4. The extracellular cytosolic vesicle of claim 3, wherein, The cells were selected from B16 cells.

5. The extracellular cytosolic vesicle of claim 3, wherein, Extracellular cytoplasmic vesicles contain calnexin and / or β-actin proteins.

6. The extracellular cytosolic vesicle of claim 3, wherein, Extracellular cytoplasmic vesicles do not contain a nucleus.

7. The extracellular cytosolic vesicle of claim 3, wherein, Extracellular cytoplasmic vesicles do not contain apoptotic cell characteristic proteins.

8. A method for preparing extracellular nanoscale cytoplasmic vesicles, comprising the following steps: (i) Extracellular cytoplasmic vesicles are prepared using the preparation method described in claim 1 or 2; (ii) Using a liposome extruder, the suspension of extracellular cytoplasmic vesicles is loaded into a syringe, and then the suspension is passed through filters with nanopore sizes of 1 μm, 0.4 μm and 0.1 μm in sequence.
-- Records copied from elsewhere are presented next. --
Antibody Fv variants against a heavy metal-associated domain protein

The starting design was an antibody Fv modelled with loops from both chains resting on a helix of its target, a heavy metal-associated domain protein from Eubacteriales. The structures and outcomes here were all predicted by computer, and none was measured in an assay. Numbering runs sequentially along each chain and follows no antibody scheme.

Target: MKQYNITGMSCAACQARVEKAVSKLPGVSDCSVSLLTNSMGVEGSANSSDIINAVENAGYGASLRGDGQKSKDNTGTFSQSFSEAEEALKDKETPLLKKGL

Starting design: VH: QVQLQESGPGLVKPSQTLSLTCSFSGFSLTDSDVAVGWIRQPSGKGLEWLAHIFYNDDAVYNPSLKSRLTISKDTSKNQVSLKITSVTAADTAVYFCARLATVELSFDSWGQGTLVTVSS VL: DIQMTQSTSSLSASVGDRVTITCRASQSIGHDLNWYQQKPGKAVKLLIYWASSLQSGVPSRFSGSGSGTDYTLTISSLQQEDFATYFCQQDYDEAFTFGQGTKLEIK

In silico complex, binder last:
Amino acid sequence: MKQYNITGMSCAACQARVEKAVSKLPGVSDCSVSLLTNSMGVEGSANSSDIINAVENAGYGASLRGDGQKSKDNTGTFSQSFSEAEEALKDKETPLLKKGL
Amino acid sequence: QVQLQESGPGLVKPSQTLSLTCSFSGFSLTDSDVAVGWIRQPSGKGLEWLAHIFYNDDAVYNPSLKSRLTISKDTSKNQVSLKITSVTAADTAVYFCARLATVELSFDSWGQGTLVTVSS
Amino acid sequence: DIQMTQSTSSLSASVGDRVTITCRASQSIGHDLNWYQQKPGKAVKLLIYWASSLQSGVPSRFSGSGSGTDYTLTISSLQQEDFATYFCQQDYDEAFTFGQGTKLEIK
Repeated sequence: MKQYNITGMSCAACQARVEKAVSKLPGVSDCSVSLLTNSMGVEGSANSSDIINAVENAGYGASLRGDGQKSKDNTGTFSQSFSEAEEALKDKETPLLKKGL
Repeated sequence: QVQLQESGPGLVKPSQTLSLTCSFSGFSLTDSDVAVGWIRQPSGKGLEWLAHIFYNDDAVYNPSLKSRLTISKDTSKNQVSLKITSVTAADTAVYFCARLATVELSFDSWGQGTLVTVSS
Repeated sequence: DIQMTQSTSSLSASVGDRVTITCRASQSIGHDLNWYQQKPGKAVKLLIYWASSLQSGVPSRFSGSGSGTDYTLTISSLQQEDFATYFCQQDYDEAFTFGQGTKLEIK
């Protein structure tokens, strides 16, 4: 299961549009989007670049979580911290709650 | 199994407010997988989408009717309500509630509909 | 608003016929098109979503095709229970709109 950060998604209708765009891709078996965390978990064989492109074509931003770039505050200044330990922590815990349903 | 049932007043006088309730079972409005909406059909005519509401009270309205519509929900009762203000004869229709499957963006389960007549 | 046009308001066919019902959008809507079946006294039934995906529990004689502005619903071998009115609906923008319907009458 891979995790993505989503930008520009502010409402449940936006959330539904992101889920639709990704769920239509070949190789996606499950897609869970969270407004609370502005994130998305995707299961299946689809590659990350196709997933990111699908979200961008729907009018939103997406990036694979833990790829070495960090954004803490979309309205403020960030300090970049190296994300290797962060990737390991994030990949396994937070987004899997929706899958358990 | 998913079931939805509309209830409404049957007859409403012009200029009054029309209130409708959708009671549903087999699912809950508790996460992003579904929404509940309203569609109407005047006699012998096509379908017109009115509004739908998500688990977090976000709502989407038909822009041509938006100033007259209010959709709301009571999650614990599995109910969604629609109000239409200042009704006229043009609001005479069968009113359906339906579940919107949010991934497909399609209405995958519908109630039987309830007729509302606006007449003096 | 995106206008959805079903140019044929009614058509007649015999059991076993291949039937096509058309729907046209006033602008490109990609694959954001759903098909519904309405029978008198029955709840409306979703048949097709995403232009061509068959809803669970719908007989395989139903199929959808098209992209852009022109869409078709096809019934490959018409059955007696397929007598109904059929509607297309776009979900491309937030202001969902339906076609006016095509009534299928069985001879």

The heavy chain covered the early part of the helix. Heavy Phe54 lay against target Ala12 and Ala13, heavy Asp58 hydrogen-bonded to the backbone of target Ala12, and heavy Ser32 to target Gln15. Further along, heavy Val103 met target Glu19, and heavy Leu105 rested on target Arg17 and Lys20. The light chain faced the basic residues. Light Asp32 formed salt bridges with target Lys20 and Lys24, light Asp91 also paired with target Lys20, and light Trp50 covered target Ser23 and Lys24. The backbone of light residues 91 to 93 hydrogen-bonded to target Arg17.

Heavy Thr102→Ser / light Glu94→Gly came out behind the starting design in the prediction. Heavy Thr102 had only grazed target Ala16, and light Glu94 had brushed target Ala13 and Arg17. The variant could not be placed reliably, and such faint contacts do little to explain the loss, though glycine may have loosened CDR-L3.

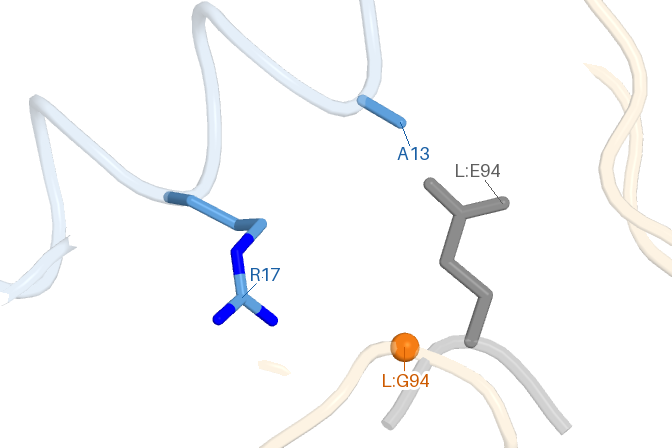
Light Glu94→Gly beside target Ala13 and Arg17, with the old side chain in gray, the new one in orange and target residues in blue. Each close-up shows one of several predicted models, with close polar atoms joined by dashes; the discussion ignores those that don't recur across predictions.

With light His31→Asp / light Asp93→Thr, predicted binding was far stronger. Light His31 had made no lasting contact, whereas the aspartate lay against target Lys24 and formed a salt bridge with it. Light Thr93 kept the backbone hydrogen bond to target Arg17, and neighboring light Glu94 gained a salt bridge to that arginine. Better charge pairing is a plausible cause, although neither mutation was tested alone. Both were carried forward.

The product of extrusion through the 0.1 μm filter membrane is collected to obtain extracellular nanoscale cytoplasmic vesicles.

9. The production method according to claim 8, characterized by, The filter is a polycarbonate membrane filter.

10. Extracellular nanoscale cytoplasmic vesicles prepared by the preparation method according to claim 8 or 9.

11. The use of the extracellular cytoplasmic vesicles according to any one of claims 3-7 in the preparation of drug carriers.

12. The use of the extracellular cytoplasmic vesicles according to claim 4 in the preparation of a tumor vaccine for the prevention of subcutaneous tumors.